The spinoff could be a catalyst for the stock. Shares sell for 13 times estimates for EPS next year. The dividend, which Merck says it will maintain after the split, yields 3.1%.
Bristol Myers Squibb
Arguably the best value in big pharma stocks today is Bristol Myers Squibb (BMY -1.13%). The shares sell for a mere eight times forward earnings, compared with 13 times for the pharmaceutical industry and 22 times for the S&P 500 overall.
Stocks are usually cheap for a reason. Bristol Myers has been out of favor with investors for five years. Lately the concerns have included lackluster growth, largely because Bristol's blockbuster cancer drug Opdivo is losing market share to Merck's Keytruda.
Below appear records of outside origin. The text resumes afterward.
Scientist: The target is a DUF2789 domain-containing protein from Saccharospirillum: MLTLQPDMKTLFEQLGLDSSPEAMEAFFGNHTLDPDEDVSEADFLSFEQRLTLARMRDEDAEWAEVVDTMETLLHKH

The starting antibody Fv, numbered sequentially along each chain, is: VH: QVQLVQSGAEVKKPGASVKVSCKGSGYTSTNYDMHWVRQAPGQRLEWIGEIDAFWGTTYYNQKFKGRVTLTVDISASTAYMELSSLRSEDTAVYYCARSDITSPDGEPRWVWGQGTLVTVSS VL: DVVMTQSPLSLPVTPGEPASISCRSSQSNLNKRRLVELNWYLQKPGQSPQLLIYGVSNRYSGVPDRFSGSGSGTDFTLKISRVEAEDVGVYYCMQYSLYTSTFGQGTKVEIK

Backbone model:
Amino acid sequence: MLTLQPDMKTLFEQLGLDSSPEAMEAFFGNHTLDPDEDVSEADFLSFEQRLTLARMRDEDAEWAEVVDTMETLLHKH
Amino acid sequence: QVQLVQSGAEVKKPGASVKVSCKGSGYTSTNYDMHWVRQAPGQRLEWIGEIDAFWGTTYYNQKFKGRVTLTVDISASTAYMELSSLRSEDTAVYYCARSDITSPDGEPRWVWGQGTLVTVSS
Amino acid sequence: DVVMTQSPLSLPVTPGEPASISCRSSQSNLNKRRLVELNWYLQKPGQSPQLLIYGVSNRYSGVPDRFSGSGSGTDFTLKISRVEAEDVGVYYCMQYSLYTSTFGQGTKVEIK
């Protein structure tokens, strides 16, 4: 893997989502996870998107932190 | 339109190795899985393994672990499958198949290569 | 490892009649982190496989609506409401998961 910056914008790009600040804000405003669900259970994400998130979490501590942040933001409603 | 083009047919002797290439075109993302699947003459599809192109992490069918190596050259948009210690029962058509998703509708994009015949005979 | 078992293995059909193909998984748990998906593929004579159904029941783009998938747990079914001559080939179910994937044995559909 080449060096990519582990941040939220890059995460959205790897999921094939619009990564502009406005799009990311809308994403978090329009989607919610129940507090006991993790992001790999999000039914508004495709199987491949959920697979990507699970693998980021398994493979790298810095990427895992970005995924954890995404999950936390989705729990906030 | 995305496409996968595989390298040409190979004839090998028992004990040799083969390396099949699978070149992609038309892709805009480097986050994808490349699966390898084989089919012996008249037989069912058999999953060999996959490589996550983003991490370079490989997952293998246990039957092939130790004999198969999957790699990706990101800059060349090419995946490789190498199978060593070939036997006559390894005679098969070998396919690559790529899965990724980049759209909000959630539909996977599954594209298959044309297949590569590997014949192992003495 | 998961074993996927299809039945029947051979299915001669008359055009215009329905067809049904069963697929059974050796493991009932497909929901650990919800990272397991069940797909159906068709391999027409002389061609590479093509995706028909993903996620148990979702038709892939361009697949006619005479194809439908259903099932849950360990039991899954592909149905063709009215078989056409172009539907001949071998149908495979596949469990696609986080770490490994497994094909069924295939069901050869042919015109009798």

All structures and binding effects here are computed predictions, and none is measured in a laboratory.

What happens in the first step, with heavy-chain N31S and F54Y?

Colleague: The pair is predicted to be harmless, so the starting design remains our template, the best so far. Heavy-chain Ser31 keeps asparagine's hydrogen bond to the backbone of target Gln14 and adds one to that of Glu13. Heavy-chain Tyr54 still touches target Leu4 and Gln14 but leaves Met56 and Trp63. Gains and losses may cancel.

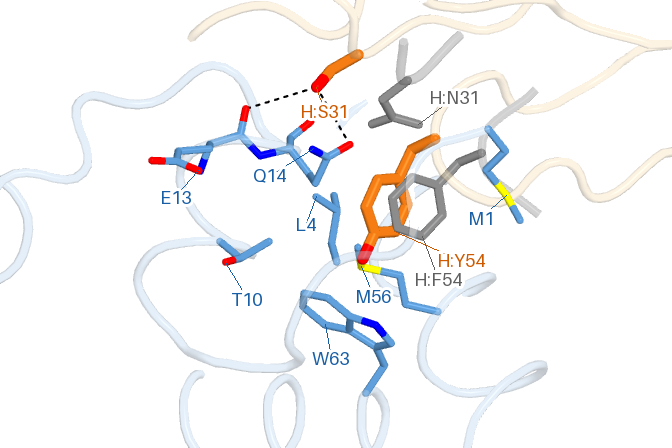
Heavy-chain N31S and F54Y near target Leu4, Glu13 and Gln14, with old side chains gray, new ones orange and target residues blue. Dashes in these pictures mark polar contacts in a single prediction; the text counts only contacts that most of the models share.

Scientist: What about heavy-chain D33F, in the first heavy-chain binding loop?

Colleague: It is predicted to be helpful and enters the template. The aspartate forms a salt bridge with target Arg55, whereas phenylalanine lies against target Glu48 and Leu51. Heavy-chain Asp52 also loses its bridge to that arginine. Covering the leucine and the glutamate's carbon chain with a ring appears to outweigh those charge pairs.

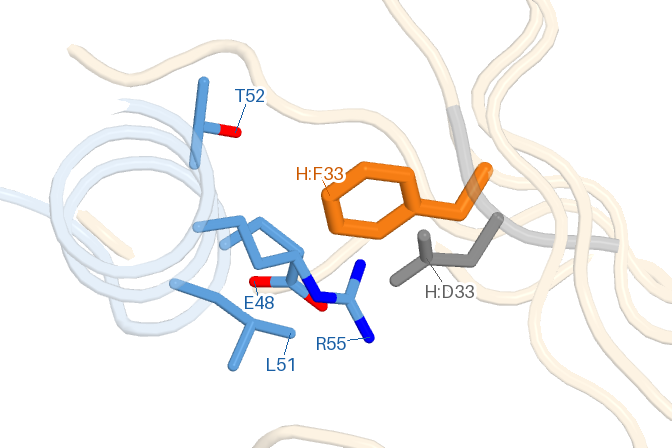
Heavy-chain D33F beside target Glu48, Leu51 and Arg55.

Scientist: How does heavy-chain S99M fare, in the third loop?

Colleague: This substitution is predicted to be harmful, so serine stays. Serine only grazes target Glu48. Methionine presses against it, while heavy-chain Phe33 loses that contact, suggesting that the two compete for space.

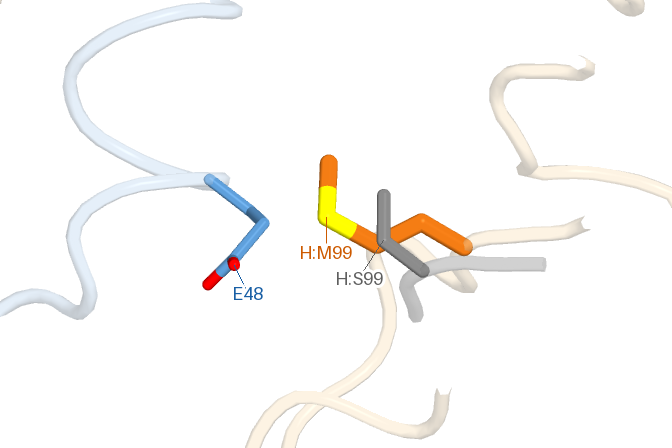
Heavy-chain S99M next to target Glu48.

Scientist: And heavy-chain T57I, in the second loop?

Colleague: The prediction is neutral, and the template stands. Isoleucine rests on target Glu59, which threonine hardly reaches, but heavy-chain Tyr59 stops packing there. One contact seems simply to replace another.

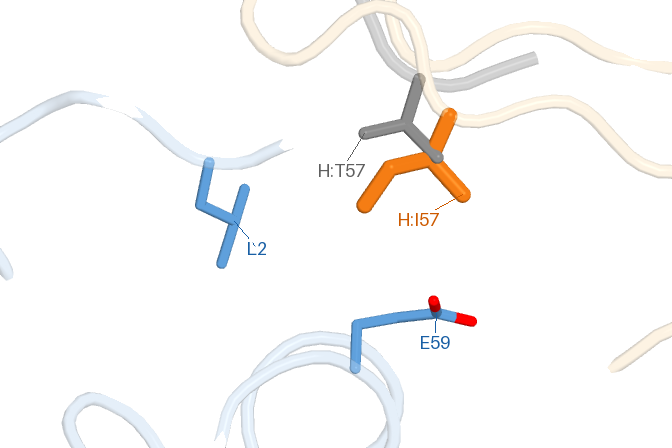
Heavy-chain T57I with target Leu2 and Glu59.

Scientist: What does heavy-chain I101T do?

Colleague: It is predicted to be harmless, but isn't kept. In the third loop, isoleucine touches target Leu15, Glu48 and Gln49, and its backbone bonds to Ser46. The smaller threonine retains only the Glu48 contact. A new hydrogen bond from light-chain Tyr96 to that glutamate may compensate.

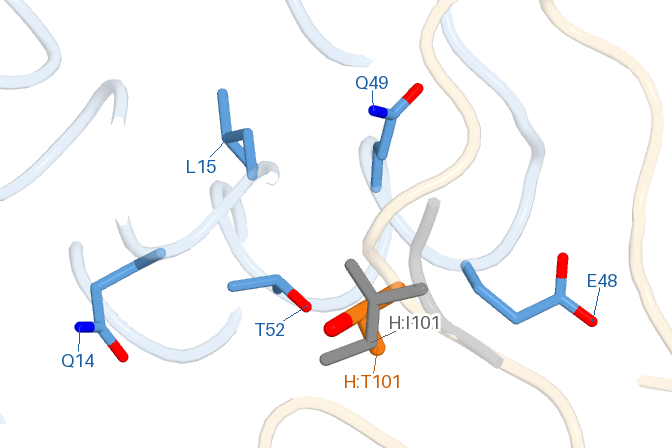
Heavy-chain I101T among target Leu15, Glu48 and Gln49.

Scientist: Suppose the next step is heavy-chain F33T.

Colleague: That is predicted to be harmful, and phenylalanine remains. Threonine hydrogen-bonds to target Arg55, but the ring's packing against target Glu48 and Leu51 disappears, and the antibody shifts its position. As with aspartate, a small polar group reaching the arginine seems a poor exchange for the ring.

The company is also digesting its huge merger with Celgene. The move was costly and required divestiture of one of Celgene's top growth drugs to satisfy antitrust regulators. Celgene's Revlimid became the combined company's top-selling drug after the merger, but it will face potential generic competition starting in 2022.
Those concerns are priced into the stock, but investors will likely warm up to it again over the next year or two as the company's investments in its pipeline start paying off. The company has launched four new medicines in recent months and has some important approvals on the horizon. Drugs with multibillion-dollar potential include mavacamten, a cardiovascular drug that Bristol got in its recent acquisition of MyoKardia, and deucravacitinib. The latter recently passed a phase 3 trial with flying colors. It could be an immunology blockbuster for treating psoriasis, psoriatic arthritis, lupus, and Crohn's disease.
Bristol should start seeing operating efficiencies improve as the combined company takes out cost. Indeed, analysts expect 2021 earnings to jump 17% from their expectations for this year. The stock yields 3%. It's a good choice for investors looking for dividend stocks with growing payouts.